American military officer and engineer (1860–1935)

Major General William Luther Sibert (October 12, 1860 – October 16, 1935) was a senior United States Army officer who commanded the 1st Division on the Western Front during World War I. Sibert was the first division commander of the "Big Red One," leading the 1st Infantry from June 1917 to January 1918.

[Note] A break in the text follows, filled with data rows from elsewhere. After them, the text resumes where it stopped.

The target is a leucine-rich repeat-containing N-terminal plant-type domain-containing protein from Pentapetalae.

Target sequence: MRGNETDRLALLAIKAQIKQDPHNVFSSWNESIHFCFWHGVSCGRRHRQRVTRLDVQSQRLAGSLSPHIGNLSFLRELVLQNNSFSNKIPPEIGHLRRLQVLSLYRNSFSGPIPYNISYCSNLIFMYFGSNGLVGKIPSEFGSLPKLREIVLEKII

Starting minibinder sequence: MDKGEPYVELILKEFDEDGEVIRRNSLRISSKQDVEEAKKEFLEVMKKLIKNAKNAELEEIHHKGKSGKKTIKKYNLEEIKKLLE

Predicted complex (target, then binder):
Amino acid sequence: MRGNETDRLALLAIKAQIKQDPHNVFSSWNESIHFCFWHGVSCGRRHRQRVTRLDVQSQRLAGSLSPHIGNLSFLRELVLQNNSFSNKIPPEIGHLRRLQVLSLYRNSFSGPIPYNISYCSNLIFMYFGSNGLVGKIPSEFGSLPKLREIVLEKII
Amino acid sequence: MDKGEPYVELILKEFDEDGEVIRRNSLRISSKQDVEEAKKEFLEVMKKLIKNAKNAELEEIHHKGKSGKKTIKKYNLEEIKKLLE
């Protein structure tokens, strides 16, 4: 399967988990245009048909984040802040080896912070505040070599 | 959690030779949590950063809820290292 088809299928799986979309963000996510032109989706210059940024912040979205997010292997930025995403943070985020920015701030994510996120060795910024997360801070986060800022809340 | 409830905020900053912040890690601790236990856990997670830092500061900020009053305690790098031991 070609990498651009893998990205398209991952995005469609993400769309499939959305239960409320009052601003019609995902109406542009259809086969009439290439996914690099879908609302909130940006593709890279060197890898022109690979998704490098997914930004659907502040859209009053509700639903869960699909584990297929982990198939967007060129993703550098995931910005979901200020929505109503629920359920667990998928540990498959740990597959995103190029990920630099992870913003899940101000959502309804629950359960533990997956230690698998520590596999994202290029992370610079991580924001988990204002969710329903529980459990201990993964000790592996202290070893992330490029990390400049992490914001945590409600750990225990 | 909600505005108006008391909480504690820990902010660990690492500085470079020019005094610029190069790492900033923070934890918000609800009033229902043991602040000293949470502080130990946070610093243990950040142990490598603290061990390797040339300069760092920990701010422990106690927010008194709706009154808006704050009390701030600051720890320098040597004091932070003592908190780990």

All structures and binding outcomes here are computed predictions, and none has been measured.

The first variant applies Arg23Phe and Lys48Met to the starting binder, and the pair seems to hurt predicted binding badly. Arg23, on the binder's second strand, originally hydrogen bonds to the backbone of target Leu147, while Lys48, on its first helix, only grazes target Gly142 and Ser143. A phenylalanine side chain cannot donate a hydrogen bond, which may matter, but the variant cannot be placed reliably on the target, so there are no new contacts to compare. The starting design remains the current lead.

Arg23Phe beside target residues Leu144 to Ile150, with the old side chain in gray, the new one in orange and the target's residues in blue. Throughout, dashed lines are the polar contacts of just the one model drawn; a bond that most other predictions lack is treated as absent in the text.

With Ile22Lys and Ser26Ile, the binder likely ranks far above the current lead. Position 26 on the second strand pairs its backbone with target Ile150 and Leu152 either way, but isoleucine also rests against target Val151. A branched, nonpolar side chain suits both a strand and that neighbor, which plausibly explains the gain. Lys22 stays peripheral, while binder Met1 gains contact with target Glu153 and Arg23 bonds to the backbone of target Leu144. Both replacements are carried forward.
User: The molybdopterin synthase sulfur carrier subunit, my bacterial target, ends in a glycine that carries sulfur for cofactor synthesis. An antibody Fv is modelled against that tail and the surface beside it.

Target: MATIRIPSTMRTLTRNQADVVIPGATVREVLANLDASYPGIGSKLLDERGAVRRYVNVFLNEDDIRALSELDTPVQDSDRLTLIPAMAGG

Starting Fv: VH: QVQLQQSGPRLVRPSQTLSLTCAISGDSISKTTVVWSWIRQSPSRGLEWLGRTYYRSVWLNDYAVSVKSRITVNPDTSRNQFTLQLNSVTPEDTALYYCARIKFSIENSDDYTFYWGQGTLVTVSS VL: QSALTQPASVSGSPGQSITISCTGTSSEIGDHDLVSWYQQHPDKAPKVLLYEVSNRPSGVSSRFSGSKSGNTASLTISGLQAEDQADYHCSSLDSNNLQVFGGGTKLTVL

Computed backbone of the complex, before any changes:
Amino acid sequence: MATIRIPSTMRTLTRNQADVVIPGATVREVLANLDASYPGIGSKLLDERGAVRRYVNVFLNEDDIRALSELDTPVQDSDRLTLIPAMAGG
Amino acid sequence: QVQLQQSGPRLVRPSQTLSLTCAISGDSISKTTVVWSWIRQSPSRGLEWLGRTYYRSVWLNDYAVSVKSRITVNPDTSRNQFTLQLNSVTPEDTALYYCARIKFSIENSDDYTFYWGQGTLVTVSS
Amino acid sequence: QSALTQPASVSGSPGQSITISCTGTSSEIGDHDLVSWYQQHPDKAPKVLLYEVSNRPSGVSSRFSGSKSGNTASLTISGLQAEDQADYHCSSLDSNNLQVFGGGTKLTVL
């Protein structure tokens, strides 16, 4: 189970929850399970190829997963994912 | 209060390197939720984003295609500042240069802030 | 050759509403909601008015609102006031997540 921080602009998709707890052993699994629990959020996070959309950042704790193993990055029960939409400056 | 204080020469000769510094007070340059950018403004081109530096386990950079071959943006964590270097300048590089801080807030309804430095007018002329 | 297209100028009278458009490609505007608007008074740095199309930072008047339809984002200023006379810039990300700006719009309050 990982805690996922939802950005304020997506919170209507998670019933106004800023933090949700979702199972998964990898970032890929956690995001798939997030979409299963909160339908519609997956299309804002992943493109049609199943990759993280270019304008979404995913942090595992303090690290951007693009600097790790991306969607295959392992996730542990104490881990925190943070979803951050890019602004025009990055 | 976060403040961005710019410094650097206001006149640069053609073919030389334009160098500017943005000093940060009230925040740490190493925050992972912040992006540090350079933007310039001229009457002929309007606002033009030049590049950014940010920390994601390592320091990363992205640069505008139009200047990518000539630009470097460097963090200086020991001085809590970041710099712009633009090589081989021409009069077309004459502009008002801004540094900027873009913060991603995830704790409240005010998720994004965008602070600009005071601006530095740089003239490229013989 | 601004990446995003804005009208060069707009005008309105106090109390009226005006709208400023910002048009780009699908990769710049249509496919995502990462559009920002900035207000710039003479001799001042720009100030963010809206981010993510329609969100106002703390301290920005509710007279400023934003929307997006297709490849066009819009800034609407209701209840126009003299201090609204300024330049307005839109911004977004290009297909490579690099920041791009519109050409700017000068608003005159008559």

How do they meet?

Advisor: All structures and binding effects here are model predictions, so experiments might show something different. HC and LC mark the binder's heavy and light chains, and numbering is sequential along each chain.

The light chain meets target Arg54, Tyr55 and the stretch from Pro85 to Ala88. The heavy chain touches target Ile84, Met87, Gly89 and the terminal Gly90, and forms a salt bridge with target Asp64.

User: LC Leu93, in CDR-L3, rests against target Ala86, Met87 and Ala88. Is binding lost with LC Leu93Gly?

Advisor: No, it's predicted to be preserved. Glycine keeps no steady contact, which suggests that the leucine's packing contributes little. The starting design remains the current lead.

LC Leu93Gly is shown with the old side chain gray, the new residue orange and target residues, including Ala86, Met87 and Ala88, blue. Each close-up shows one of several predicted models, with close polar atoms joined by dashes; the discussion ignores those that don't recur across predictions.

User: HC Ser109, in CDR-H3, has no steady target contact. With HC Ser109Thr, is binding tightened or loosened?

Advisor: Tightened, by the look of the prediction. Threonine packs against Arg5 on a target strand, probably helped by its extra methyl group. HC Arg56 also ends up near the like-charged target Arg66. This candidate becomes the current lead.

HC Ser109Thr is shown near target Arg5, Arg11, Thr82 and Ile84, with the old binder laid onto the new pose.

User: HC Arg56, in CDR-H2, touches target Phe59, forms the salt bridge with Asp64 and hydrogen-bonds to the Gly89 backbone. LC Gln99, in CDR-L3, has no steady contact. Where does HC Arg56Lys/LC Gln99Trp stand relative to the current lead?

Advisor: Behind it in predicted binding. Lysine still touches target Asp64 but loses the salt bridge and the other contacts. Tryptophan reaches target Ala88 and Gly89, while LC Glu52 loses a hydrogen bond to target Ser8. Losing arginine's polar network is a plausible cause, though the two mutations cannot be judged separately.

Sibert's career was spent primarily with the Engineers. When he left command of the 1st Division, he was appointed to lead the new Chemical Warfare Service. After retiring as a major general in 1920, Sibert oversaw a project modernizing the docks and waterways in Mobile, Alabama, and served on the presidential commission that led to the construction of Hoover Dam. He died in Bowling Green, Kentucky on 16 October 1935. Sibert was buried at Arlington National Cemetery.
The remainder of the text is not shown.